Exercise directions :: Please give again every entry exactly as it appears, setting aside the pictures.

Excerpted data ::
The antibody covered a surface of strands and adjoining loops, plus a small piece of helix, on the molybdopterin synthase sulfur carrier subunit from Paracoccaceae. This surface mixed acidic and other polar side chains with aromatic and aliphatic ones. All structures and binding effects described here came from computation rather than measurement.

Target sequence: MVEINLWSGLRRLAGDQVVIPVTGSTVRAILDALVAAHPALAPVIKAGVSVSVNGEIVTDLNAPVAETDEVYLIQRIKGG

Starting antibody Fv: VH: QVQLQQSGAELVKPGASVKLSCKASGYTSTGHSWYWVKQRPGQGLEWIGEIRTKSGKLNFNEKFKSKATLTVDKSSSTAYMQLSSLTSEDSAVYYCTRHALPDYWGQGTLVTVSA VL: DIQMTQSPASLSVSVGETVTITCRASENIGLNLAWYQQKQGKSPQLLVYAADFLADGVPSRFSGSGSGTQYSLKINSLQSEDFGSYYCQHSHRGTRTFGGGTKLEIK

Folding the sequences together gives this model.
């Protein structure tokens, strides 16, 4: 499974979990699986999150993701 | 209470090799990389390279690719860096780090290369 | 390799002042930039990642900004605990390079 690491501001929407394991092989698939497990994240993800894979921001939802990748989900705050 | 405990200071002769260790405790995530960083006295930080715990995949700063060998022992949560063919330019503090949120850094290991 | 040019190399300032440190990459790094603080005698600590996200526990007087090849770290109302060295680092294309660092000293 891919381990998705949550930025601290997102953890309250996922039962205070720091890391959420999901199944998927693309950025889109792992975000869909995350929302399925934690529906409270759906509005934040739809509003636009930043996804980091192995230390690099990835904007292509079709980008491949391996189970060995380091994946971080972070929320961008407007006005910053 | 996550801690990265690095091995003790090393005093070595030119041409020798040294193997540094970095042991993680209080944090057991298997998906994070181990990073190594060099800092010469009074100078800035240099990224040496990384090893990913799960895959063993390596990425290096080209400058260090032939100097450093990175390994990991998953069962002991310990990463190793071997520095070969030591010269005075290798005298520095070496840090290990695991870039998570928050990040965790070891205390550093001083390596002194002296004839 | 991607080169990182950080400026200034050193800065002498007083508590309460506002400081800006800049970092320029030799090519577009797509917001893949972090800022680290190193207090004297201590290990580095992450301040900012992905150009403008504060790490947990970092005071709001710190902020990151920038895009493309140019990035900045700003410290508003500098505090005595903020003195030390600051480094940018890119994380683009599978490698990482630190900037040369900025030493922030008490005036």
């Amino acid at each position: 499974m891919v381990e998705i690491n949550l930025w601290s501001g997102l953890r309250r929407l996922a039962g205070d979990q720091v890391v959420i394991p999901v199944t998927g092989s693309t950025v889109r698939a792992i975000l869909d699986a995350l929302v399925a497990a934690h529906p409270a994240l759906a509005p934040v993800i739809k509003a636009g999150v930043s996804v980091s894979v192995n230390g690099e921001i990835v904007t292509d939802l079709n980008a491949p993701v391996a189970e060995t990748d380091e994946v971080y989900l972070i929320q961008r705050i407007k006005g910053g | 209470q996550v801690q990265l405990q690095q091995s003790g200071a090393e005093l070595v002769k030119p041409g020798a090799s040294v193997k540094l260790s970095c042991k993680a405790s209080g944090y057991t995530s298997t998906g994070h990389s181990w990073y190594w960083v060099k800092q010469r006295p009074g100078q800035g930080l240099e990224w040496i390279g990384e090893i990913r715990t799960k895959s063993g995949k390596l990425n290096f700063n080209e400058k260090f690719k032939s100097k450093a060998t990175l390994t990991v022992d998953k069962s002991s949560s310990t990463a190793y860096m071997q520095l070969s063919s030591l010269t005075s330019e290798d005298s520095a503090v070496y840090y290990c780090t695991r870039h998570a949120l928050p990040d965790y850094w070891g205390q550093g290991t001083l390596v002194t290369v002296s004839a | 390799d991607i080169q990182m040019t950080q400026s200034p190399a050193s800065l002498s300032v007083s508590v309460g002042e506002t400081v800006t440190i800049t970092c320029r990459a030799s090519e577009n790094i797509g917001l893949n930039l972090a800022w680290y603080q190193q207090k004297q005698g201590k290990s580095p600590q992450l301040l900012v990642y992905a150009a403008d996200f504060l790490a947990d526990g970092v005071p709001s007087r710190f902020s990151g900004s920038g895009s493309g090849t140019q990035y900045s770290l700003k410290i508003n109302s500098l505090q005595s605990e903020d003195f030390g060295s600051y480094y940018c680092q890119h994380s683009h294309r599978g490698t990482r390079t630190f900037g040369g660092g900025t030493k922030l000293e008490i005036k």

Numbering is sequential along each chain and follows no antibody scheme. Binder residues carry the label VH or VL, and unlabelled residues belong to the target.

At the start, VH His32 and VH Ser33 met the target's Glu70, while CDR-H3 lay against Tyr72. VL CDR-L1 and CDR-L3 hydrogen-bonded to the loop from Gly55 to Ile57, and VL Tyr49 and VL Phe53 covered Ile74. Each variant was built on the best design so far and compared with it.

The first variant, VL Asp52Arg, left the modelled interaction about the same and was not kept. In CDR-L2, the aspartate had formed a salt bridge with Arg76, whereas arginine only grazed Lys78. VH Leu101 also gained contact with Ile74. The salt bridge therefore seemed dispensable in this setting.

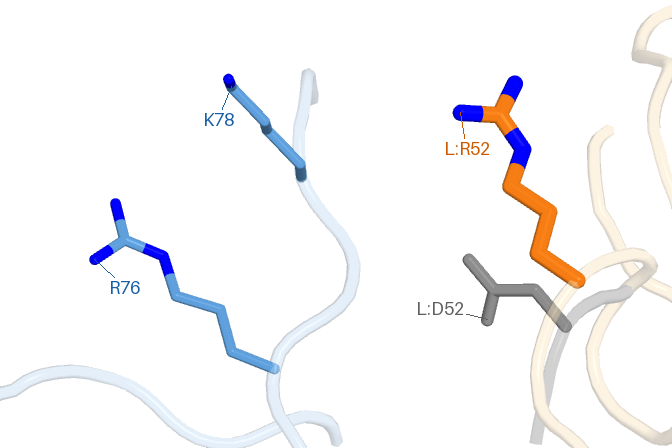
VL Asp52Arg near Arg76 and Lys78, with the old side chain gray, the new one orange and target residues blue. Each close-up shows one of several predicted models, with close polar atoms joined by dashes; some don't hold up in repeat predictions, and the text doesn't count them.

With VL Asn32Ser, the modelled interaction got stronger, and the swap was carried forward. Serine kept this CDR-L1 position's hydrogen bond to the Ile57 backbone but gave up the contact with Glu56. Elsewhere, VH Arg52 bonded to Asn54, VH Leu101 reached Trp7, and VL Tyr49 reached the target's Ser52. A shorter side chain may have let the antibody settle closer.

Exercise result ::
The antibody covered a surface of strands and adjoining loops, plus a small piece of helix, on the molybdopterin synthase sulfur carrier subunit from Paracoccaceae. This surface mixed acidic and other polar side chains with aromatic and aliphatic ones. All structures and binding effects described here came from computation rather than measurement.

Target sequence: MVEINLWSGLRRLAGDQVVIPVTGSTVRAILDALVAAHPALAPVIKAGVSVSVNGEIVTDLNAPVAETDEVYLIQRIKGG

Starting antibody Fv: VH: QVQLQQSGAELVKPGASVKLSCKASGYTSTGHSWYWVKQRPGQGLEWIGEIRTKSGKLNFNEKFKSKATLTVDKSSSTAYMQLSSLTSEDSAVYYCTRHALPDYWGQGTLVTVSA VL: DIQMTQSPASLSVSVGETVTITCRASENIGLNLAWYQQKQGKSPQLLVYAADFLADGVPSRFSGSGSGTQYSLKINSLQSEDFGSYYCQHSHRGTRTFGGGTKLEIK

Folding the sequences together gives this model.
């Protein structure tokens, strides 16, 4: 499974979990699986999150993701 | 209470090799990389390279690719860096780090290369 | 390799002042930039990642900004605990390079 690491501001929407394991092989698939497990994240993800894979921001939802990748989900705050 | 405990200071002769260790405790995530960083006295930080715990995949700063060998022992949560063919330019503090949120850094290991 | 040019190399300032440190990459790094603080005698600590996200526990007087090849770290109302060295680092294309660092000293 891919381990998705949550930025601290997102953890309250996922039962205070720091890391959420999901199944998927693309950025889109792992975000869909995350929302399925934690529906409270759906509005934040739809509003636009930043996804980091192995230390690099990835904007292509079709980008491949391996189970060995380091994946971080972070929320961008407007006005910053 | 996550801690990265690095091995003790090393005093070595030119041409020798040294193997540094970095042991993680209080944090057991298997998906994070181990990073190594060099800092010469009074100078800035240099990224040496990384090893990913799960895959063993390596990425290096080209400058260090032939100097450093990175390994990991998953069962002991310990990463190793071997520095070969030591010269005075290798005298520095070496840090290990695991870039998570928050990040965790070891205390550093001083390596002194002296004839 | 991607080169990182950080400026200034050193800065002498007083508590309460506002400081800006800049970092320029030799090519577009797509917001893949972090800022680290190193207090004297201590290990580095992450301040900012992905150009403008504060790490947990970092005071709001710190902020990151920038895009493309140019990035900045700003410290508003500098505090005595903020003195030390600051480094940018890119994380683009599978490698990482630190900037040369900025030493922030008490005036």
């Amino acid at each position: 499974m891919v381990e998705i690491n949550l930025w601290s501001g997102l953890r309250r929407l996922a039962g205070d979990q720091v890391v959420i394991p999901v199944t998927g092989s693309t950025v889109r698939a792992i975000l869909d699986a995350l929302v399925a497990a934690h529906p409270a994240l759906a509005p934040v993800i739809k509003a636009g999150v930043s996804v980091s894979v192995n230390g690099e921001i990835v904007t292509d939802l079709n980008a491949p993701v391996a189970e060995t990748d380091e994946v971080y989900l972070i929320q961008r705050i407007k006005g910053g | 209470q996550v801690q990265l405990q690095q091995s003790g200071a090393e005093l070595v002769k030119p041409g020798a090799s040294v193997k540094l260790s970095c042991k993680a405790s209080g944090y057991t995530s298997t998906g994070h990389s181990w990073y190594w960083v060099k800092q010469r006295p009074g100078q800035g930080l240099e990224w040496i390279g990384e090893i990913r715990t799960k895959s063993g995949k390596l990425n290096f700063n080209e400058k260090f690719k032939s100097k450093a060998t990175l390994t990991v022992d998953k069962s002991s949560s310990t990463a190793y860096m071997q520095l070969s063919s030591l010269t005075s330019e290798d005298s520095a503090v070496y840090y290990c780090t695991r870039h998570a949120l928050p990040d965790y850094w070891g205390q550093g290991t001083l390596v002194t290369v002296s004839a | 390799d991607i080169q990182m040019t950080q400026s200034p190399a050193s800065l002498s300032v007083s508590v309460g002042e506002t400081v800006t440190i800049t970092c320029r990459a030799s090519e577009n790094i797509g917001l893949n930039l972090a800022w680290y603080q190193q207090k004297q005698g201590k290990s580095p600590q992450l301040l900012v990642y992905a150009a403008d996200f504060l790490a947990d526990g970092v005071p709001s007087r710190f902020s990151g900004s920038g895009s493309g090849t140019q990035y900045s770290l700003k410290i508003n109302s500098l505090q005595s605990e903020d003195f030390g060295s600051y480094y940018c680092q890119h994380s683009h294309r599978g490698t990482r390079t630190f900037g040369g660092g900025t030493k922030l000293e008490i005036k």

Numbering is sequential along each chain and follows no antibody scheme. Binder residues carry the label VH or VL, and unlabelled residues belong to the target.

At the start, VH His32 and VH Ser33 met the target's Glu70, while CDR-H3 lay against Tyr72. VL CDR-L1 and CDR-L3 hydrogen-bonded to the loop from Gly55 to Ile57, and VL Tyr49 and VL Phe53 covered Ile74. Each variant was built on the best design so far and compared with it.

The first variant, VL Asp52Arg, left the modelled interaction about the same and was not kept. In CDR-L2, the aspartate had formed a salt bridge with Arg76, whereas arginine only grazed Lys78. VH Leu101 also gained contact with Ile74. The salt bridge therefore seemed dispensable in this setting.

VL Asp52Arg near Arg76 and Lys78, with the old side chain gray, the new one orange and target residues blue. Each close-up shows one of several predicted models, with close polar atoms joined by dashes; some don't hold up in repeat predictions, and the text doesn't count them.

With VL Asn32Ser, the modelled interaction got stronger, and the swap was carried forward. Serine kept this CDR-L1 position's hydrogen bond to the Ile57 backbone but gave up the contact with Glu56. Elsewhere, VH Arg52 bonded to Asn54, VH Leu101 reached Trp7, and VL Tyr49 reached the target's Ser52. A shorter side chain may have let the antibody settle closer.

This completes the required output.